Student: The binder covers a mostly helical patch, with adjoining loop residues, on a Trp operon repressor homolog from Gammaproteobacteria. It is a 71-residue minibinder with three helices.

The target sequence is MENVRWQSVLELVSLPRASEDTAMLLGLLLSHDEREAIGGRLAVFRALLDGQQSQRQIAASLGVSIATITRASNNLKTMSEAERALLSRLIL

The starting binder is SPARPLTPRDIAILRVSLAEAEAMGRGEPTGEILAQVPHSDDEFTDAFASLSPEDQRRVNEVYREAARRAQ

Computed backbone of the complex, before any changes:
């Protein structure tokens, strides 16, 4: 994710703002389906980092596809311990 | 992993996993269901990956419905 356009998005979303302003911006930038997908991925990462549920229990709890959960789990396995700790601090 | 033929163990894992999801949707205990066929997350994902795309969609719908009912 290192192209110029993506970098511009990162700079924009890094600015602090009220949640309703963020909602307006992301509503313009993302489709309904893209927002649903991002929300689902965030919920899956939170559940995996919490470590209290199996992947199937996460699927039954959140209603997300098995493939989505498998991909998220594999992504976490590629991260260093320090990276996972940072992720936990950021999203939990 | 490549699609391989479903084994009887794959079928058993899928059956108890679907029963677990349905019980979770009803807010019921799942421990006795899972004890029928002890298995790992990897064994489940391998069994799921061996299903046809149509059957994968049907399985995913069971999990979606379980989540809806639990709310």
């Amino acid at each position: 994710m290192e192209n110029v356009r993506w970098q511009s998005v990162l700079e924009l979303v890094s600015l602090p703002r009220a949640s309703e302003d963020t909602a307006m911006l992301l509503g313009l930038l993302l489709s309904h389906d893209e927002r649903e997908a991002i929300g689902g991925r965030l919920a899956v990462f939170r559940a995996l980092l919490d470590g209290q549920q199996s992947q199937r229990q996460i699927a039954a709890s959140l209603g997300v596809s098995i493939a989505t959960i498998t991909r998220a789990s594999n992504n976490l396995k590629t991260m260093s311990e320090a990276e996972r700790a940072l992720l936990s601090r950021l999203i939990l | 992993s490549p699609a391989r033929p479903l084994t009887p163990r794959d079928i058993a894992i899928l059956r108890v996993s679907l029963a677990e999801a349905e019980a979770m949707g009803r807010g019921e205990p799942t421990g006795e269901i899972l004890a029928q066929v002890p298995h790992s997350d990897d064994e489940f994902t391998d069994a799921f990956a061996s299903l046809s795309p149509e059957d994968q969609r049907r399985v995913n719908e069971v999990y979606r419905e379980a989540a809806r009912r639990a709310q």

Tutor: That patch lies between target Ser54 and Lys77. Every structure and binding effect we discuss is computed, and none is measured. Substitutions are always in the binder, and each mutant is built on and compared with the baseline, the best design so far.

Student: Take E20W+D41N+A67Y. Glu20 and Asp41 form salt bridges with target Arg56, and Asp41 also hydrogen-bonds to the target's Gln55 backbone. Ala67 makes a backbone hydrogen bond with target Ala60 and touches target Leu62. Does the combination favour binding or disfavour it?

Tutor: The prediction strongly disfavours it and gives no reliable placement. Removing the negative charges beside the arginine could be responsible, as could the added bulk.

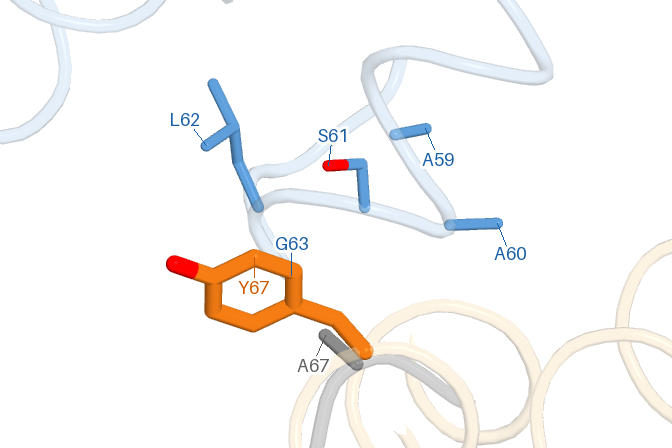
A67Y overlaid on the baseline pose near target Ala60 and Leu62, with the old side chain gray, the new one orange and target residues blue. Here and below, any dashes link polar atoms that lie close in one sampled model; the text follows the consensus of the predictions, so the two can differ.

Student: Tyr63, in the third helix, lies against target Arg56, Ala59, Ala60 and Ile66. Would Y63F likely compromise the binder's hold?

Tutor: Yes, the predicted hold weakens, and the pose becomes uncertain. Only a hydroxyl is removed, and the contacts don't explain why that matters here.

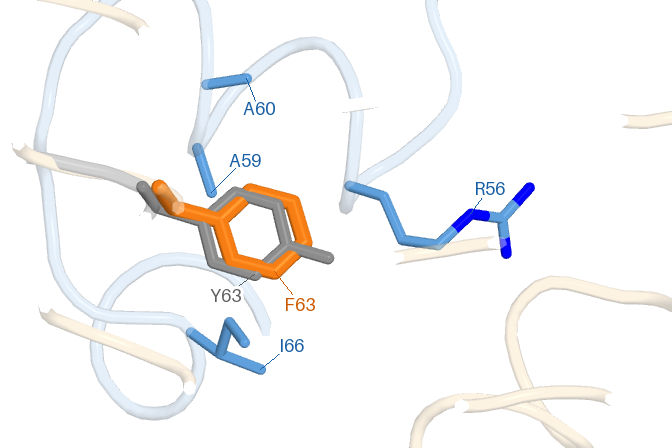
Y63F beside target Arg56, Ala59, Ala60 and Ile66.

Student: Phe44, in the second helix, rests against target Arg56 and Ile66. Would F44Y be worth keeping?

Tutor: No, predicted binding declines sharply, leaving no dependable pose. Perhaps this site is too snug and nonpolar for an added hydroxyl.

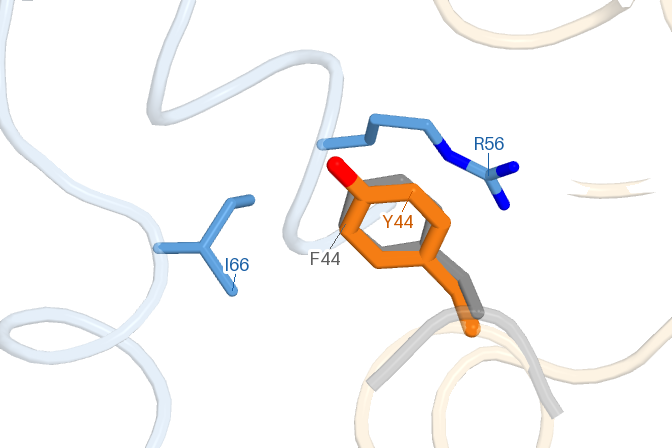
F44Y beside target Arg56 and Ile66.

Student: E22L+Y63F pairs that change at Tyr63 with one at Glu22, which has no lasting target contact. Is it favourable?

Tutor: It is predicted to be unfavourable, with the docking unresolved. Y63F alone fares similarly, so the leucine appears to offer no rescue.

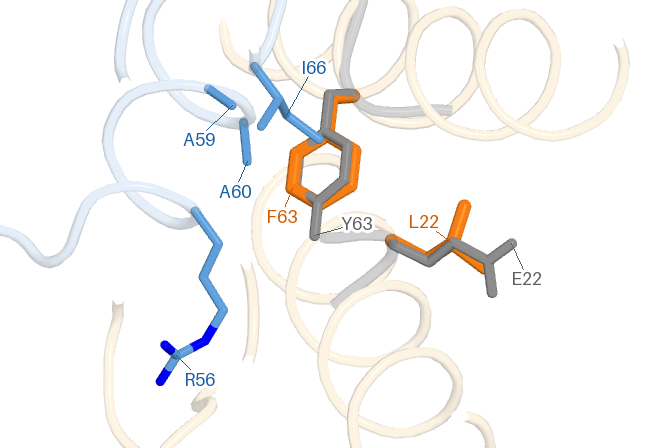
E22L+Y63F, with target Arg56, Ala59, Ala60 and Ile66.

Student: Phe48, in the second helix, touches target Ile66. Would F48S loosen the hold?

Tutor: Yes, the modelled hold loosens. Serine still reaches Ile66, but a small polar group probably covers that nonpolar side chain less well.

● ● ● ● ● ● ●

Restate the lines above from the one containing "Tutor: Yes, the predicted" through the one containing "Student: Phe48, in", inclusive, exactly and without pictures.

[REPLY TO THE EXERCISE]
Tutor: Yes, the predicted hold weakens, and the pose becomes uncertain. Only a hydroxyl is removed, and the contacts don't explain why that matters here.

Y63F beside target Arg56, Ala59, Ala60 and Ile66.

Student: Phe44, in the second helix, rests against target Arg56 and Ile66. Would F44Y be worth keeping?

Tutor: No, predicted binding declines sharply, leaving no dependable pose. Perhaps this site is too snug and nonpolar for an added hydroxyl.

F44Y beside target Arg56 and Ile66.

Student: E22L+Y63F pairs that change at Tyr63 with one at Glu22, which has no lasting target contact. Is it favourable?

Tutor: It is predicted to be unfavourable, with the docking unresolved. Y63F alone fares similarly, so the leucine appears to offer no rescue.

E22L+Y63F, with target Arg56, Ala59, Ala60 and Ile66.

Student: Phe48, in the second helix, touches target Ile66. Would F48S loosen the hold?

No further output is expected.